Requirement: Which of the lines below include the word "text"? Pull each one out.

Data section:
=== Begin Enclosure ===

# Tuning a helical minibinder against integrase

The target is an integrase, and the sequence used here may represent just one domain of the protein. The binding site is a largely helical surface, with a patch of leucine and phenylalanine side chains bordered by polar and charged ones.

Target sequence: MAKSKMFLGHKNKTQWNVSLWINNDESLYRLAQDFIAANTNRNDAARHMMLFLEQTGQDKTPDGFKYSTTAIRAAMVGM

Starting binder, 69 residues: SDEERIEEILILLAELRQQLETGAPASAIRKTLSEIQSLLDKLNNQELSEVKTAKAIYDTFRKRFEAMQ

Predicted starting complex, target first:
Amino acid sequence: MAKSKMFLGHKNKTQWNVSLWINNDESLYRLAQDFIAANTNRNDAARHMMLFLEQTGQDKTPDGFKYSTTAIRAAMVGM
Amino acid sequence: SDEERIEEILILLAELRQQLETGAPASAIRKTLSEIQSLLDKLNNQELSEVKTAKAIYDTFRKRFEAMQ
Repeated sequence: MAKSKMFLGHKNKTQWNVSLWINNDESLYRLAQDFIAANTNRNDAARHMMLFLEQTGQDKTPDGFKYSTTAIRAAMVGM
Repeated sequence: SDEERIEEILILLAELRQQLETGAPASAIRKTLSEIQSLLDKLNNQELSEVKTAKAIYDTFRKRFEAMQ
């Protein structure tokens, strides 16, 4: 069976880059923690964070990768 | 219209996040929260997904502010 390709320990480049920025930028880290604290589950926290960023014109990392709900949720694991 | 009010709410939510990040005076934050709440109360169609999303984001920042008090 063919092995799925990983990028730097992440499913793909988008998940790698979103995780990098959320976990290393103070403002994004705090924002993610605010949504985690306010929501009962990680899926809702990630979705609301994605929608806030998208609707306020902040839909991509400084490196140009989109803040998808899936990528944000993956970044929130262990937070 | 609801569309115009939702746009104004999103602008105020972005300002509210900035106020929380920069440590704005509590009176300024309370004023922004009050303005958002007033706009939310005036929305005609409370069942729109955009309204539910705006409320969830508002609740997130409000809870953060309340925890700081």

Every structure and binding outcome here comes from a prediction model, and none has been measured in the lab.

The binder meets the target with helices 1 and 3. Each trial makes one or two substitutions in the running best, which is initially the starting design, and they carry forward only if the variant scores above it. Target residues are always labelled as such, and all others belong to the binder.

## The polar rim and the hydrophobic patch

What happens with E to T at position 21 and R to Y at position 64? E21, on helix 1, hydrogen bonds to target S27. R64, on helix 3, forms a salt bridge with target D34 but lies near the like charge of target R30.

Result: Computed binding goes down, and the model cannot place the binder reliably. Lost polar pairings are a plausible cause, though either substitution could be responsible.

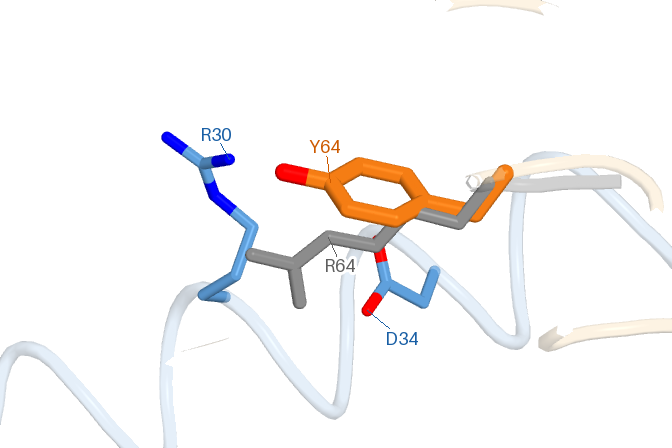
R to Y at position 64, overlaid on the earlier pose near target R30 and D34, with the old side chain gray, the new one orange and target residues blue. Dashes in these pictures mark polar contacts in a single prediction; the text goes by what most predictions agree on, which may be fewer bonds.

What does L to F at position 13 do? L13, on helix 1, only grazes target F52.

=== End Enclosure ===
=== Begin Enclosure ===

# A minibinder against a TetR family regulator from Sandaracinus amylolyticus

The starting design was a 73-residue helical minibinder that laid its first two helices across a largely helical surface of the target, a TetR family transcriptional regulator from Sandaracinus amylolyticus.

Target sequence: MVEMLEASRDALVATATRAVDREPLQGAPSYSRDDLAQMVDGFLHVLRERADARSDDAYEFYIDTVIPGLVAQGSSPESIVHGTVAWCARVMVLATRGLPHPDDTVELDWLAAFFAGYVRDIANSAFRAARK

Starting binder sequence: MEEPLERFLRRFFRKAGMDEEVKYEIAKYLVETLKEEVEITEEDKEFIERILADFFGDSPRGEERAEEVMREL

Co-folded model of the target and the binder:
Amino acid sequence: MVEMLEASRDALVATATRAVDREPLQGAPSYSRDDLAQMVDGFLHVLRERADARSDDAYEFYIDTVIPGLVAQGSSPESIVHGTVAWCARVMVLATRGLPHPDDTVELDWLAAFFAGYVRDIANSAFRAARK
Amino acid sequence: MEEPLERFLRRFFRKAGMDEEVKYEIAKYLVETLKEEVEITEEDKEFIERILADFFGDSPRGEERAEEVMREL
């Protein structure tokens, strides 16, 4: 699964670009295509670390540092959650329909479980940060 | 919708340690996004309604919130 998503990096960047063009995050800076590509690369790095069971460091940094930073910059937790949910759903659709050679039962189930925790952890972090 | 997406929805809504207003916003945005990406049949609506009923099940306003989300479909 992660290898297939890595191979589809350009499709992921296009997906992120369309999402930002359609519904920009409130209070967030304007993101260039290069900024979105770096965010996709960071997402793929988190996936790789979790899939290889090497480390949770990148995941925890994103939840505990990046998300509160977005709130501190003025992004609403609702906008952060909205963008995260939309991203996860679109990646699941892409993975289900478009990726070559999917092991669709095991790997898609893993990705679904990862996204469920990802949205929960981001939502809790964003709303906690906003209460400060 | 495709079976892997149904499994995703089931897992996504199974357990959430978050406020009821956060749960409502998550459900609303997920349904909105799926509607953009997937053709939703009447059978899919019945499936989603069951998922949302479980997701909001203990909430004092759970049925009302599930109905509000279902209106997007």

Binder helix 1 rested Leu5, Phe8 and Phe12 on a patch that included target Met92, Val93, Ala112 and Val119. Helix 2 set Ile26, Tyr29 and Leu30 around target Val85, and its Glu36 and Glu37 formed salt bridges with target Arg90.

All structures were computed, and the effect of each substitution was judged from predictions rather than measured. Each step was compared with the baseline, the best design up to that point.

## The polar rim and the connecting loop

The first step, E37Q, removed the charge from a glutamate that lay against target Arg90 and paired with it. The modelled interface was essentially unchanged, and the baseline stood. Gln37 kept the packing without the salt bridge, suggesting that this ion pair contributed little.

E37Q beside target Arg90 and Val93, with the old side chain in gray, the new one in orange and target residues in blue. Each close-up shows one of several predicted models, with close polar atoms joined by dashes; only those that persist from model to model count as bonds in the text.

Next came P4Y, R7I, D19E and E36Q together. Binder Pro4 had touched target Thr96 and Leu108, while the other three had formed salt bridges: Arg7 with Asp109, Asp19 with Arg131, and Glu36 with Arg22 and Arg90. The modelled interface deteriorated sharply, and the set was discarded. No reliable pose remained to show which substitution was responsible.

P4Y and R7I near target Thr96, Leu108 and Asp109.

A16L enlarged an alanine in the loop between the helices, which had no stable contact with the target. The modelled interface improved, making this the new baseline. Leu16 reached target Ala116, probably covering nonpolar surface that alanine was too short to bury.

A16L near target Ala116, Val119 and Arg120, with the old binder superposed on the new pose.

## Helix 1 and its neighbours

=== End Enclosure ===
=== Begin Enclosure ===

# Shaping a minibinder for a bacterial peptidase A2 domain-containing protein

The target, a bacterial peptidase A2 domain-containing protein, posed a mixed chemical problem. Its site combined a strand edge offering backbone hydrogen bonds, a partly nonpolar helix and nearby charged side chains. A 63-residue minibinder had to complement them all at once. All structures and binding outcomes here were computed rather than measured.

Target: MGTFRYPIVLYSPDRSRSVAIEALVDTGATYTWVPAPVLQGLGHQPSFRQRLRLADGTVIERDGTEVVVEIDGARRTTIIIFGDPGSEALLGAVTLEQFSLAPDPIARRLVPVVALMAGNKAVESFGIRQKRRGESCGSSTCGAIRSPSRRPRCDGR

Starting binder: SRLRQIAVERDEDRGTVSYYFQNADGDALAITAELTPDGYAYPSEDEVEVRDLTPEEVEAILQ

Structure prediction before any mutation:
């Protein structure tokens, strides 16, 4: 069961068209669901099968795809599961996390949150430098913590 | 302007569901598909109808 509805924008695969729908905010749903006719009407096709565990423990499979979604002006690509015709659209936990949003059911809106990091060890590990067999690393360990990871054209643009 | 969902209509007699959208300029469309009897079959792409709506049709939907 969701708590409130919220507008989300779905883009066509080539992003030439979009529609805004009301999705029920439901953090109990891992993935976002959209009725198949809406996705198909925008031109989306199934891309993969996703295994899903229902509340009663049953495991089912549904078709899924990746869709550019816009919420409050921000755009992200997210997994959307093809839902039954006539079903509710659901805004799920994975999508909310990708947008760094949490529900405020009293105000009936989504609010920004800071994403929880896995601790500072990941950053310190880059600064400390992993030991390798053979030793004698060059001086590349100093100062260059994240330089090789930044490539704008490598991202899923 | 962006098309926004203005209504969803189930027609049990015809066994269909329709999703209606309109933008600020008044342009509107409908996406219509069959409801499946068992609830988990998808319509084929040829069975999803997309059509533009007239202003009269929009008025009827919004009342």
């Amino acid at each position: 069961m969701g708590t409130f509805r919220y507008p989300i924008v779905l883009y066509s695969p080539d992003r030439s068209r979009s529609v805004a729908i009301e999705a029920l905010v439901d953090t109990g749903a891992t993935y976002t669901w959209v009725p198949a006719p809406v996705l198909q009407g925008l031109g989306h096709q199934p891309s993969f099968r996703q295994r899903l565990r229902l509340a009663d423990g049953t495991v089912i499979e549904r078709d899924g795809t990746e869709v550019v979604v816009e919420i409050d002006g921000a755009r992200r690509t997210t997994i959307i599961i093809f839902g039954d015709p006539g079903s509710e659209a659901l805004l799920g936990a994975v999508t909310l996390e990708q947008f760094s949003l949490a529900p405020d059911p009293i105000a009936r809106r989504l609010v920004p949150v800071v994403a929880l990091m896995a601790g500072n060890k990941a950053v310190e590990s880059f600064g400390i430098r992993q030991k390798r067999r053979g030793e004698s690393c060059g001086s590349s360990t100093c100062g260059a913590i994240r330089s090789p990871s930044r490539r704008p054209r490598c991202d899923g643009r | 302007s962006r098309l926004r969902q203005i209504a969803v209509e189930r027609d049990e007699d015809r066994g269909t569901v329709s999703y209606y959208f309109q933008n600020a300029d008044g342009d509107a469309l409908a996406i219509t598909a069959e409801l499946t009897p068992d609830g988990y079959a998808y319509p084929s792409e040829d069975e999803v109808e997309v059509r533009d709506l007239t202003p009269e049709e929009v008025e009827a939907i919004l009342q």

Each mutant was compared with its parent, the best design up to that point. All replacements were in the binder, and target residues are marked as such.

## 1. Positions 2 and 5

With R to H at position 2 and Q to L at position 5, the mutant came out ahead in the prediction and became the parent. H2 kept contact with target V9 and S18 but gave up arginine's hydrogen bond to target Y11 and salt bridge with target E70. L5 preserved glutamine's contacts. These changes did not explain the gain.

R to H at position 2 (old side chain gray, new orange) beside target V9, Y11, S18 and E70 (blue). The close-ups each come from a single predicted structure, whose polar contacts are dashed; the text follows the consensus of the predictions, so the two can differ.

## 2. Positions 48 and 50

=== End Enclosure ===

Answer to this task:
R to Y at position 64, overlaid on the earlier pose near target R30 and D34, with the old side chain gray, the new one orange and target residues blue. Dashes in these pictures mark polar contacts in a single prediction; the text goes by what most predictions agree on, which may be fewer bonds.
E37Q beside target Arg90 and Val93, with the old side chain in gray, the new one in orange and target residues in blue. Each close-up shows one of several predicted models, with close polar atoms joined by dashes; only those that persist from model to model count as bonds in the text.
R to H at position 2 (old side chain gray, new orange) beside target V9, Y11, S18 and E70 (blue). The close-ups each come from a single predicted structure, whose polar contacts are dashed; the text follows the consensus of the predictions, so the two can differ.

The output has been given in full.